Part of the tax proposal announced by the Obama administration on Wednesday would shut down a controversial loophole that allows hedge fund managers and private equity executives to pay taxes at a lower rate than many working people.
The administration's plan seeks to close tax loopholes for corporations and individuals. At the same time the proposal would lower the corporate tax rate to 28 percent from 35 percent.
Hedge funds managers and private equity executives pay a different tax on their profits--which often comprise the bulk of their income --than most wage earners pay on their regular income. Hedge fund and private equity gains are taxed as “carried interest" at 15 percent. The Obama administration proposal would tax these profits at regular income rates of up to 35 percent.
“Currently, many hedge fund managers, private equity partners, and other managers in partnerships are able to pay a 15 percent capital gains rate on their labor income,” a relevant section of the proposal reads. “This tax loophole is inappropriate and allows these financial managers to pay a lower tax rate on their income than other workers.”
The administration’s move to raise the tax on hedge fund and private equity profits comes on the heels of similar proposals by U.S. legislators and international leaders. Last Tuesday, Congressman Sander Levin (D- Mich.) proposed a bill that would similarly raise the carried interest tax rate to regular income levels.

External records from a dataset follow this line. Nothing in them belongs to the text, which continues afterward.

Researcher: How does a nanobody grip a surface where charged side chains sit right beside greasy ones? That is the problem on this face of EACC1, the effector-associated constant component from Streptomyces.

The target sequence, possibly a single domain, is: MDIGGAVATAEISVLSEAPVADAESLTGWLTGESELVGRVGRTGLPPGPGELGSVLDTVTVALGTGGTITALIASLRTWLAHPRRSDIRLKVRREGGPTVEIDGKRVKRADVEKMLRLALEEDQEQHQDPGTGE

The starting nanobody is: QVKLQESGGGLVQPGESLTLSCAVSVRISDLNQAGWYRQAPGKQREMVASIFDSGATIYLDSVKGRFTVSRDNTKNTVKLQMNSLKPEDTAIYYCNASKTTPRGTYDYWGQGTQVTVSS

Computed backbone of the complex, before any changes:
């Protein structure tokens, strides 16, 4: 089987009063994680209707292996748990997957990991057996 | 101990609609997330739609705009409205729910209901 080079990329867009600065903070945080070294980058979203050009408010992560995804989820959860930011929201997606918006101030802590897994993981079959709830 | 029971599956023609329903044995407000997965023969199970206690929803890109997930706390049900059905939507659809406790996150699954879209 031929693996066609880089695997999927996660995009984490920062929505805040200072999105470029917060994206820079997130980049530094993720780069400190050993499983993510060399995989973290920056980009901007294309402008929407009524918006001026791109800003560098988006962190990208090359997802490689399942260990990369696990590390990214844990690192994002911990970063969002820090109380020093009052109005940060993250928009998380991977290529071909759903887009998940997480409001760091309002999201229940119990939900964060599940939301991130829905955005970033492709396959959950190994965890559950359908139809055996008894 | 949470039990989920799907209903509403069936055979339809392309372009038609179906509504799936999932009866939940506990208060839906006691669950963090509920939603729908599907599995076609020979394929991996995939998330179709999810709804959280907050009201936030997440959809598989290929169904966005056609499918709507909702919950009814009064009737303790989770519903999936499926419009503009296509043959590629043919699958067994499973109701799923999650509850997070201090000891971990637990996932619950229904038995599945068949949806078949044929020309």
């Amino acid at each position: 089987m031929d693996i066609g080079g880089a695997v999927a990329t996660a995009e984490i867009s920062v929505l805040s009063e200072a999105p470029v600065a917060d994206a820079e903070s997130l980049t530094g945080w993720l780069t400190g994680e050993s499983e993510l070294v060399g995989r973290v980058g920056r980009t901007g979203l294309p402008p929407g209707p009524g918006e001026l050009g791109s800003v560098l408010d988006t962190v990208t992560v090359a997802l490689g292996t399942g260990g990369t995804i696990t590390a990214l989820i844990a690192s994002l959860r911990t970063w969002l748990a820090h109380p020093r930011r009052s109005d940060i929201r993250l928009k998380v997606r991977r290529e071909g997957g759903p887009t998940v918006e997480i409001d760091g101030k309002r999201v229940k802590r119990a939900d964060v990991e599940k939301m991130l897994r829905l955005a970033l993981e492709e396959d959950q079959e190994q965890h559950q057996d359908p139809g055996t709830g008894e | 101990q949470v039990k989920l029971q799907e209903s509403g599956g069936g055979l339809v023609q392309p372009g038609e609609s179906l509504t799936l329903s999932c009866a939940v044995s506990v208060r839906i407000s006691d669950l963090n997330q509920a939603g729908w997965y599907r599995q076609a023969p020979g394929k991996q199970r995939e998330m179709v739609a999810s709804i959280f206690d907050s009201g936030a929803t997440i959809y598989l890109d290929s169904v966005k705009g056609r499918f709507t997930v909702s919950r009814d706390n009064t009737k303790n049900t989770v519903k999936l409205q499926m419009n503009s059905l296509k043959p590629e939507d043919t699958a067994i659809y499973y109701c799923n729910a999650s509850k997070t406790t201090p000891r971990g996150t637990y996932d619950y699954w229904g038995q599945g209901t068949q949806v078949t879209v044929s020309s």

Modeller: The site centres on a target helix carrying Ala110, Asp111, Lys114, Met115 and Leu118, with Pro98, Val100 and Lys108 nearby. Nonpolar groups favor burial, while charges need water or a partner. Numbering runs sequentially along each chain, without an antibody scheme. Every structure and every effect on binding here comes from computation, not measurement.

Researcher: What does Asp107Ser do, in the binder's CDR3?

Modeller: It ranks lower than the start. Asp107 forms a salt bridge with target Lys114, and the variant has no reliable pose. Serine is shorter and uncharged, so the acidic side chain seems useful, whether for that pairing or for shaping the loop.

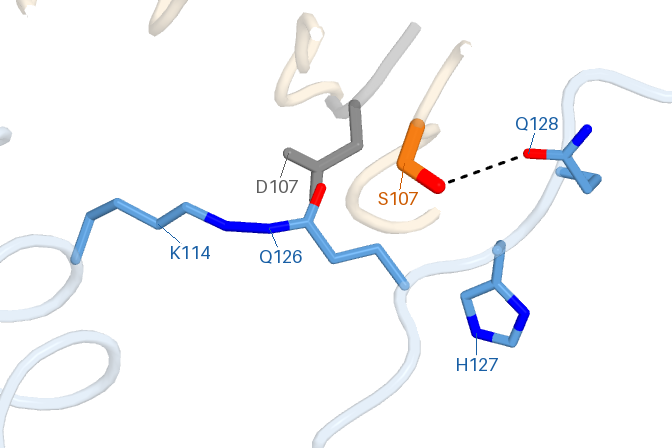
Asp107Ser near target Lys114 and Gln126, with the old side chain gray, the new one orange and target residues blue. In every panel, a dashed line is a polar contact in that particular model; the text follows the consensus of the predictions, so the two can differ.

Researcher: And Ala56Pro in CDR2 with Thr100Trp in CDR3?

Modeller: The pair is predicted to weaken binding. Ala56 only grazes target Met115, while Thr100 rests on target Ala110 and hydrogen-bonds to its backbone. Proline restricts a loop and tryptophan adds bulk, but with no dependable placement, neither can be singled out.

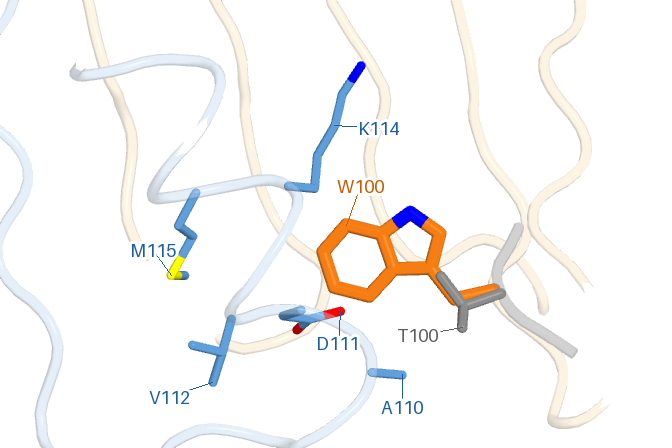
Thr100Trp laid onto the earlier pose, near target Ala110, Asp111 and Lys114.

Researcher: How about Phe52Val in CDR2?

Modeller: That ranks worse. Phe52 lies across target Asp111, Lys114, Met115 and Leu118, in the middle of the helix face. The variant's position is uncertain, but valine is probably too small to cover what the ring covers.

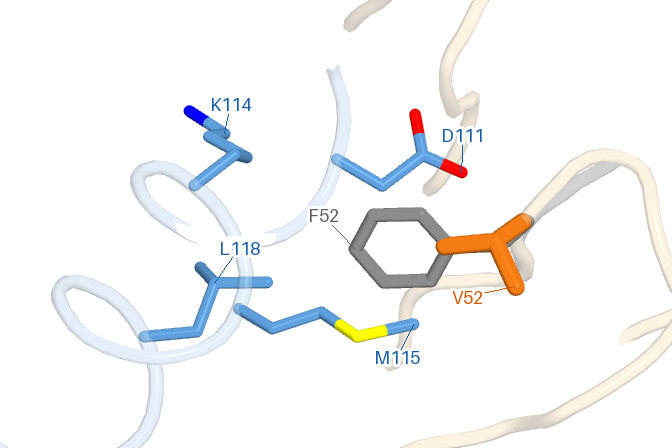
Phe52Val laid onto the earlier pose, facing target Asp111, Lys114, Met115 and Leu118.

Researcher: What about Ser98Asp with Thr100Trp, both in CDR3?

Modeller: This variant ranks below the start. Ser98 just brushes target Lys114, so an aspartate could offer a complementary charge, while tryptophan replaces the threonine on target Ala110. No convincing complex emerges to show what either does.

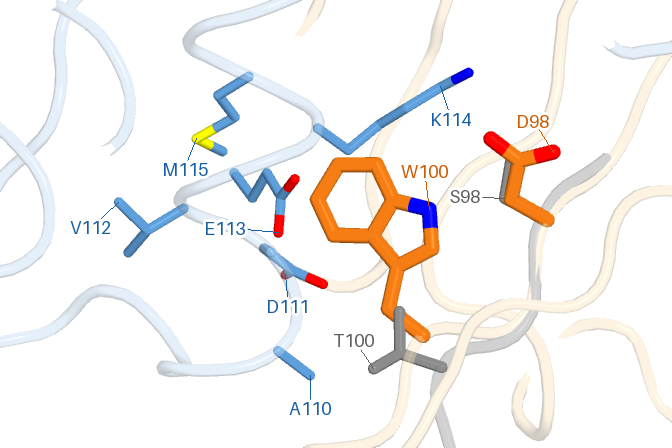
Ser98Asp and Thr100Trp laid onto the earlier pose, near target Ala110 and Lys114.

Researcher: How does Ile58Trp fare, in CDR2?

And in recent weeks, some European leaders have reportedly been looking at ways to raise taxes on private equity profits as well.
The tax hike proposal also comes just one week after the Securities and Exchange Commission reportedly sent letters to a number of U.S. private equity firms announcing that it had launched an “informal inquiry” into how these firms value the companies they invest in.

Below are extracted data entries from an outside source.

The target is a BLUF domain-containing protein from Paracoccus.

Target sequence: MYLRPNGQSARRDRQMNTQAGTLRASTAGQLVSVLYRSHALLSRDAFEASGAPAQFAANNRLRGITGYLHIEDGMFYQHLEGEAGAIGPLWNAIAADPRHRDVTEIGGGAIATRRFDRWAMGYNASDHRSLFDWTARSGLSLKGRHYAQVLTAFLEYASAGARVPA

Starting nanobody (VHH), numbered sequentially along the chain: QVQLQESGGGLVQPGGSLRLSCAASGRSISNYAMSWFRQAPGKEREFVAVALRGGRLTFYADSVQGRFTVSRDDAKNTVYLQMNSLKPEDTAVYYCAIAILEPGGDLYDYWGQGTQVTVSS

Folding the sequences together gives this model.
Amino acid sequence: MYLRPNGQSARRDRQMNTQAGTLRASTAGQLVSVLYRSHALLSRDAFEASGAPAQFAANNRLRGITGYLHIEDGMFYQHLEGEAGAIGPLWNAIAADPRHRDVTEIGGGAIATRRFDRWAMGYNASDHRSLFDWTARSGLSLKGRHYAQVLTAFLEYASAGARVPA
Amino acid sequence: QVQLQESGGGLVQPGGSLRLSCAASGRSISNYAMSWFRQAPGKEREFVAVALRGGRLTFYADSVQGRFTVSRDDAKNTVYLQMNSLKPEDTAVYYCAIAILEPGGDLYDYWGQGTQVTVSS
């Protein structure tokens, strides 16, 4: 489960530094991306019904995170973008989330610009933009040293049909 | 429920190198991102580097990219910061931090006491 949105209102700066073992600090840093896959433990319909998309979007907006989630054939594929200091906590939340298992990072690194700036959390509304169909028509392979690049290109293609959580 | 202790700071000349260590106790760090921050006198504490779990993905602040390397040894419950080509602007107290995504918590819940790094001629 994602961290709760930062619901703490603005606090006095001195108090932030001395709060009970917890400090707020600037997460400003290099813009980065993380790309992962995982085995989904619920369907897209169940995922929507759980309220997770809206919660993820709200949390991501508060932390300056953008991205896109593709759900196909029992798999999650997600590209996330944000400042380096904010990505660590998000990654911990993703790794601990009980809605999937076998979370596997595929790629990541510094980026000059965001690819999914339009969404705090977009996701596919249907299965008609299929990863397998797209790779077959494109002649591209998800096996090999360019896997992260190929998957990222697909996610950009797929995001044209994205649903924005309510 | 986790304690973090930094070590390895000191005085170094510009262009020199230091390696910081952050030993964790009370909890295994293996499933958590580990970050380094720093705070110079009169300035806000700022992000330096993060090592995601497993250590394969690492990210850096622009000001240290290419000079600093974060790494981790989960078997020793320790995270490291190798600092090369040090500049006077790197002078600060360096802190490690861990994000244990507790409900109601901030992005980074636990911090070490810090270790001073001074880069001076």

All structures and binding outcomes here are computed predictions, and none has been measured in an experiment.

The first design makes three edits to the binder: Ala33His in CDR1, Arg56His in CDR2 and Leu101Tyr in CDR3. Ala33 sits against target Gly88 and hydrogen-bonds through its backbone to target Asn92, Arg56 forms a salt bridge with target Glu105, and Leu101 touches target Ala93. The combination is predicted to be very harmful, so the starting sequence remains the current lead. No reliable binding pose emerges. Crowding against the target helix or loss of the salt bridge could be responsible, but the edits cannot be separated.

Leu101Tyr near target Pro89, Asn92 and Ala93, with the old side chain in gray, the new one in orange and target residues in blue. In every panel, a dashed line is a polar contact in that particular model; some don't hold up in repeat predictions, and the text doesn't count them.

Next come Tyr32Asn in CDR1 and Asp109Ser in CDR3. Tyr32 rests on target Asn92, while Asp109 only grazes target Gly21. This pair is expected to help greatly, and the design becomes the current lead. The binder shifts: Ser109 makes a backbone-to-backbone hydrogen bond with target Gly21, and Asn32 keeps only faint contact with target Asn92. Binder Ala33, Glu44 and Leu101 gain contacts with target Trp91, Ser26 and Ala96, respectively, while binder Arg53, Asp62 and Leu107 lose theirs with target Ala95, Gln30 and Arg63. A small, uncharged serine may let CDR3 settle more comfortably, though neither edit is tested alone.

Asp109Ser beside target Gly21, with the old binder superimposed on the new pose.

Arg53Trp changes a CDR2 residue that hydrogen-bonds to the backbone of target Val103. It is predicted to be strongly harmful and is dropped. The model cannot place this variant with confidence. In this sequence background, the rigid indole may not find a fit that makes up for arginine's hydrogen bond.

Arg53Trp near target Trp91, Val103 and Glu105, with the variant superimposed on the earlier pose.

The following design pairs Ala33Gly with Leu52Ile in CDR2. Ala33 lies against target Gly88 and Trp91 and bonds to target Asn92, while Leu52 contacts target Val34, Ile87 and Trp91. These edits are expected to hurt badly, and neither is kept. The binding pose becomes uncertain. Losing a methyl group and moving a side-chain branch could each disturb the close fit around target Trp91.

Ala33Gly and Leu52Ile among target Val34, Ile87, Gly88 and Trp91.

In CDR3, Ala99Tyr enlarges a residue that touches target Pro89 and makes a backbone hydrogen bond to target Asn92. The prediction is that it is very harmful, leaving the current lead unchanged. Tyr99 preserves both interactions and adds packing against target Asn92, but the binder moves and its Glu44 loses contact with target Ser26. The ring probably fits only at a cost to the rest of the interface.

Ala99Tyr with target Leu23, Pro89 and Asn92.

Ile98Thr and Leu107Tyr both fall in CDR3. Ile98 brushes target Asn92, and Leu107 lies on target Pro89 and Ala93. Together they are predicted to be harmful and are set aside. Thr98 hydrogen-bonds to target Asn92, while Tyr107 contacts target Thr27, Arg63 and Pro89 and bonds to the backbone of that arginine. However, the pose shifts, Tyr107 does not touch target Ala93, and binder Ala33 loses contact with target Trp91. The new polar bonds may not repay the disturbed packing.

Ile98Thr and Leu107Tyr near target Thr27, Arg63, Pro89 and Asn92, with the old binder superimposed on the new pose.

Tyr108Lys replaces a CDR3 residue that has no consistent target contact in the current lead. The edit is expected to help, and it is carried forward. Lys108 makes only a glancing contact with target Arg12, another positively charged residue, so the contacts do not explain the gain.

The newfound regulatory interest in the way in which these firms do business, coupled with legislative pressure to raise their taxes, has sparked fears in the private investment industry that the sector could find itself the subject of a slew of new regulations.
As the head of one private equity firm, Stewart Kohl of Riverside Co. told The Huffington Post last week. "One day, we're going to wake up and there's going to be a set of laws regulations and restrictions that are going to make it difficult or impossible for us do what we do."